New contract from Sarawak Shell. UZMA announced that its 70%-owned subsidiary Malaysian Energy Chemical & Services Sdn Bhd was awarded a contract from Sarawak Shell Berhad for the provision of kinetic hydrate inhibitor, corrosion inhibitor and associated services for the Shell Timi field. The duration of the contract is five years, effective January 2023 to 2028, with a value of approximately RM40m.
Positive on the contract win. Overall, we are positive on the contract award as it demonstrates UZMA’s ability to continue winning jobs within the brownfield services space amidst the current elevated oil price environment. Nonetheless, the contract is rather smallish in size – making up only ~2% of its current order book of ~RM2b (of which roughly half is derived from umbrella contracts). We expect the job to fetch gross margins of ~40-45% - in line with its historical average.
No changes to forecasts. Given the smallish size of the contract, we made no changes to our FY23-24F earnings (implies earnings growth of 58-11%), as the job is deemed to be well within our job replenishment assumptions.

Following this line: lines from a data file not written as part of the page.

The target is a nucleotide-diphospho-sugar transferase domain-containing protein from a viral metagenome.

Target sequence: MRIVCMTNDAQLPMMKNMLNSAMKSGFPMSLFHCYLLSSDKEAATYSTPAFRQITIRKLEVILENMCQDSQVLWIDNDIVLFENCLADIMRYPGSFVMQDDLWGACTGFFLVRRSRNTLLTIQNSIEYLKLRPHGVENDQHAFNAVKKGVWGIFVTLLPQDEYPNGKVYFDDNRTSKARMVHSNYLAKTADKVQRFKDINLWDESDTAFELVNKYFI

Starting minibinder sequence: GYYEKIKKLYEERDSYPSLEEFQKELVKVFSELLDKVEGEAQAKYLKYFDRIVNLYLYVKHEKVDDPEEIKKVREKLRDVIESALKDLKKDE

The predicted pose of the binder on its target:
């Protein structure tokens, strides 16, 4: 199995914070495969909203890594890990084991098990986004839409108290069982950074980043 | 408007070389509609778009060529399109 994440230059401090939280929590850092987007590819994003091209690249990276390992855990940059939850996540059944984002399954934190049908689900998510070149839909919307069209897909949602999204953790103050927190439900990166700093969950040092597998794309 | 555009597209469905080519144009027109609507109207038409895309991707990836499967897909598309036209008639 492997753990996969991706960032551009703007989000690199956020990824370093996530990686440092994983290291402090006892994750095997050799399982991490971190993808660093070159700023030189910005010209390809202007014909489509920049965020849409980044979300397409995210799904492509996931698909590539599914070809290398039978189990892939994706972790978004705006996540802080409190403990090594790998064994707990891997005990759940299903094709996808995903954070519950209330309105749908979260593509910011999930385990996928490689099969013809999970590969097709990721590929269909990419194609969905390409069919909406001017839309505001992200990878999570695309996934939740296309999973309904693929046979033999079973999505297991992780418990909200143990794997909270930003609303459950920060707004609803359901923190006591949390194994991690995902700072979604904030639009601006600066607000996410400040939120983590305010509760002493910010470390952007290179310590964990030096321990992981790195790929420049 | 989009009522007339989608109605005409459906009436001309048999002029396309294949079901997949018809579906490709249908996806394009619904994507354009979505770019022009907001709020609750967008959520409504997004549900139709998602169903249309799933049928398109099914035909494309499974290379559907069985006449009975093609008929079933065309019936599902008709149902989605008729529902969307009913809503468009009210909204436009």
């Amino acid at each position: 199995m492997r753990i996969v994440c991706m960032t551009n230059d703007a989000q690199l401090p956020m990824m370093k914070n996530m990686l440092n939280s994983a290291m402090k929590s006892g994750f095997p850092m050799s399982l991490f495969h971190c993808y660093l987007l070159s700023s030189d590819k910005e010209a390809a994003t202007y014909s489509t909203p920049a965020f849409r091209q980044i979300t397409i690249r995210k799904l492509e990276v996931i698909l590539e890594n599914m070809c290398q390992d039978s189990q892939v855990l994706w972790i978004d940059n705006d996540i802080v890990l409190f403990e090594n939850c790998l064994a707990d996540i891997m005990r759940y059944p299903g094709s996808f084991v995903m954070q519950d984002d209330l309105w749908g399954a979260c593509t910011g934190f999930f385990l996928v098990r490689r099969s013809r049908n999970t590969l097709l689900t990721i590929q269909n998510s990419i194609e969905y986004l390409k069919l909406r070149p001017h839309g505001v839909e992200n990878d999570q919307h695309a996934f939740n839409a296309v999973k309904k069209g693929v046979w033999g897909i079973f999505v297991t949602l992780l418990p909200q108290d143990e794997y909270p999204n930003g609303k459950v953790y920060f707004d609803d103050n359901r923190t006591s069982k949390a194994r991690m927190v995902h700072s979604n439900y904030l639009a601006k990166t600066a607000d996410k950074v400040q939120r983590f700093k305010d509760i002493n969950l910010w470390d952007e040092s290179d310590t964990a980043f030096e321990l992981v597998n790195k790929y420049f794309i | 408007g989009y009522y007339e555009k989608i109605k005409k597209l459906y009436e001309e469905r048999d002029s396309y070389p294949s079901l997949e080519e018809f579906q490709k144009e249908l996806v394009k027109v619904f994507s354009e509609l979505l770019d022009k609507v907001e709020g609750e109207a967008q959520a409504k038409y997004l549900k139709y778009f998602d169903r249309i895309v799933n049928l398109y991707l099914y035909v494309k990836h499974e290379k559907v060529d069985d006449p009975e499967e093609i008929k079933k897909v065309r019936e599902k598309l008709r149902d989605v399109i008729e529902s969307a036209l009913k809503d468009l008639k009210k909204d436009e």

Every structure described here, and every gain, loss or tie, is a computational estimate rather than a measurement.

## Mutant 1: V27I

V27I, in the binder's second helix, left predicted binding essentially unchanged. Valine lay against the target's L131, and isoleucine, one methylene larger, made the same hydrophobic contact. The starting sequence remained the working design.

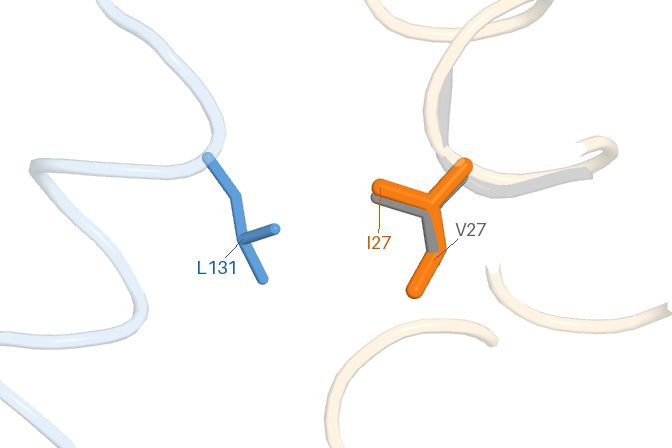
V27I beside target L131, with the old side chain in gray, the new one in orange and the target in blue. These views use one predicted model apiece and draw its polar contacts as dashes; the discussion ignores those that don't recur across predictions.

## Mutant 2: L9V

Downgrade to MARKET PERFORM, with an unchanged TP of RM0.67 – pegged to 10x PER, based on a 33% discount on valuations ascribed to other local-centric oil and gas equipment and services providers (e.g. DAYANG, VELESTO), given UZMA’s far smaller market cap. There is no adjustment to TP based on ESG given a 3-star rating as appraised by us (see page 4).
We continue to like UZMA for being a beneficiary of increased brownfield oil and gas activities, providing a wide range of services such as production enhancement and optimisation, as well as late-life operation and maintenance. However, given the recent rally in its share price, we believe these positives have been well priced in. Additionally, we believe it is crucial for the company to successfully materialise its current healthy order book into bottom-line earnings to meet profit growth expectations in order to serve as another re-rating catalyst.
Risks to our call include: (i) significant pull-back in oil prices weighing on oil & gas activities, (ii) project cost overrun and delays, and (iii) escalating input cost.